Must Australians worry about terrorism?

New anti-terror laws in Australia

On Tuesday (September 27, 2005) the Australian federal government agreed on new anti-terror legislation with the state premiers. Australian security forces can now detain terror suspects for 14 days without charge and monitor them for up to a year. The new package of laws includes stricter controls on citizenship applicants and imposes prison sentences on inciting acts of violence. The police are given increased powers of searches and interviews.


State premiers said they passed the bill because Prime Minister John Howard promised in return that the measures would be re-examined after five years. In addition, the laws are limited to ten years: After that, they must either be abolished, amended or approved again. Nonetheless, civil rights activists fear that the new laws grant the police and the secret services too extensive rights and that there is a lack of security based on the rule of law.

Prime Minister John Howard said the laws were necessary.

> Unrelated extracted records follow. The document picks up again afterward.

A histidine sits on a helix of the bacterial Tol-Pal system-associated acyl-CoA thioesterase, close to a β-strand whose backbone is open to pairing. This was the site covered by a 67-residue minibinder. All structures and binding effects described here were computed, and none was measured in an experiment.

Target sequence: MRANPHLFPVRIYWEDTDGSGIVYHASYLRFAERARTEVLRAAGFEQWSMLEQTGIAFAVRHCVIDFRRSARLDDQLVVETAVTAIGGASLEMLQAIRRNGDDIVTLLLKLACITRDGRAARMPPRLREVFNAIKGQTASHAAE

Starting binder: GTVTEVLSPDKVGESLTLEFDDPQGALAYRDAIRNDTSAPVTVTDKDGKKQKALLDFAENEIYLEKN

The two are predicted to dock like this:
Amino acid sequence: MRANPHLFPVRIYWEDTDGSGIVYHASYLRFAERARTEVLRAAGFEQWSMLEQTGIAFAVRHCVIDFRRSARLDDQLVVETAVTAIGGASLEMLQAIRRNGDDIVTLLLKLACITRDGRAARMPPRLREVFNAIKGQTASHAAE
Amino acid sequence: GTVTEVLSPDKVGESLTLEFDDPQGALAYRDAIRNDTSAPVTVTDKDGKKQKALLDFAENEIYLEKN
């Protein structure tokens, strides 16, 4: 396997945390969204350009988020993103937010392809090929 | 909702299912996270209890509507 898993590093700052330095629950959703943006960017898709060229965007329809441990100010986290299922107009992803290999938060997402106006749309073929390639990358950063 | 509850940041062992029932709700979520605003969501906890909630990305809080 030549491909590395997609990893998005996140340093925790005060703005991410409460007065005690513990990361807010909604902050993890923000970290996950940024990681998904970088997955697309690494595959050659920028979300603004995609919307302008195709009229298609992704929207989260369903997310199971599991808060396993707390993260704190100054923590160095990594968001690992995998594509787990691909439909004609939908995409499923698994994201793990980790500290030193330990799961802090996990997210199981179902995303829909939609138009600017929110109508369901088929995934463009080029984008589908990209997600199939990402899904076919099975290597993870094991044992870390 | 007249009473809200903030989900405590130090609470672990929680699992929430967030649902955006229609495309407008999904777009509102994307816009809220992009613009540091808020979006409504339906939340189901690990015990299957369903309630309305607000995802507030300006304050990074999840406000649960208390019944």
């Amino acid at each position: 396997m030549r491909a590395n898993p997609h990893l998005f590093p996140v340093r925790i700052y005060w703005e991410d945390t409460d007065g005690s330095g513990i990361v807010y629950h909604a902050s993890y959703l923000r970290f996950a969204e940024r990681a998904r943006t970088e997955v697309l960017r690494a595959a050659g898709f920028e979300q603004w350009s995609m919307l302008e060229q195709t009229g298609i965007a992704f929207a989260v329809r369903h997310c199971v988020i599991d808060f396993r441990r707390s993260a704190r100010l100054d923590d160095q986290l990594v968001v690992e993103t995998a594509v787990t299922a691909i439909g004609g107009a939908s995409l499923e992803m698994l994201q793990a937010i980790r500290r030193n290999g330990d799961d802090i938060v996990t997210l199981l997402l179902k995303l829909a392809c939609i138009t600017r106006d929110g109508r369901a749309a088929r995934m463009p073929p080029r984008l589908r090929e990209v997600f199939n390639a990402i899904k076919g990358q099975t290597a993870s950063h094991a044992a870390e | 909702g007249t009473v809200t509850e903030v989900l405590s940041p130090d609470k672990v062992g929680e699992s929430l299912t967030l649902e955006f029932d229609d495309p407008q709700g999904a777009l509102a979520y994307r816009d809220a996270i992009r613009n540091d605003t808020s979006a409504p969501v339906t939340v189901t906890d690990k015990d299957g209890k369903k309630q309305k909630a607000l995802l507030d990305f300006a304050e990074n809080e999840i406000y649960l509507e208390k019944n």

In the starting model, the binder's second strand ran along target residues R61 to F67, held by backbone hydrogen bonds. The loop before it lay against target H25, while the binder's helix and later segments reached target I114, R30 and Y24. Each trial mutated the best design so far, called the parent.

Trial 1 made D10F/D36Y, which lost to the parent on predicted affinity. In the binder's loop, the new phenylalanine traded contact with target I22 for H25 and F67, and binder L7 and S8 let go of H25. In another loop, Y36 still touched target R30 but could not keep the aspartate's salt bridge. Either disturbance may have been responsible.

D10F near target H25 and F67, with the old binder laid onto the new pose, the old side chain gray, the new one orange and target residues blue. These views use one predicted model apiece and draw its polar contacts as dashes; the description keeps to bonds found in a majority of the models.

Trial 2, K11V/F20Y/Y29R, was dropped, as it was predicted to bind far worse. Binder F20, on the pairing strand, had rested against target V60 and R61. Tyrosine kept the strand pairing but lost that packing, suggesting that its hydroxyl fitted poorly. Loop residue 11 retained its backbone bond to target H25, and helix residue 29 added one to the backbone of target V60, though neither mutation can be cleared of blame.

He could not rule out that Australia would be the target of a terrorist attack in the future. "These powers do not go beyond what we need. But they go far enough so that we can do everything we can to protect the Australian people." Amnesty International objects that detaining suspects for 14 days is a draconian measure and erodes long-standing freedoms.

No constitutional protection

The memorial to the Australian victims of the 2002 Bali attacks in Sydney

Queensland Prime Minister Peter Beattie partially agrees. Still, he supported the bills, which he describes as a necessary evil. "If it weren't for the terrorist threat, we would never have approved such laws." The chairman of the Australian Civil Liberties Council, Cameron Murphy, complained that the existing laws are sufficient to fight terrorism. He said the new police powers are too far-reaching. Some laws were reminiscent of the United States' Patriot Act, while others were reminiscent of the laws recently introduced or debated in Britain. "The big difference between these two countries and Australia is that they have significant human rights laws like the Bill of Rights. There is nothing in Australia that constitutionally protects people from excessive police violence."

The chairman of the Australian Islamic Mission, Zachariah Matthews, also sees a need for additional protective measures. Even if the new legislation does not mention Islam, it still expects negative consequences for the Islamic community. "My main concern is the deployment of the secret services. Where is the legal protection? And of course there will be mistakes, so that people will be held in error. What consequences will this have for the Muslim community?"

Australia has not suffered a major attack in peacetime. In 2002, however, 88 Australians were killed in the attacks on the Indonesian holiday island of Bali.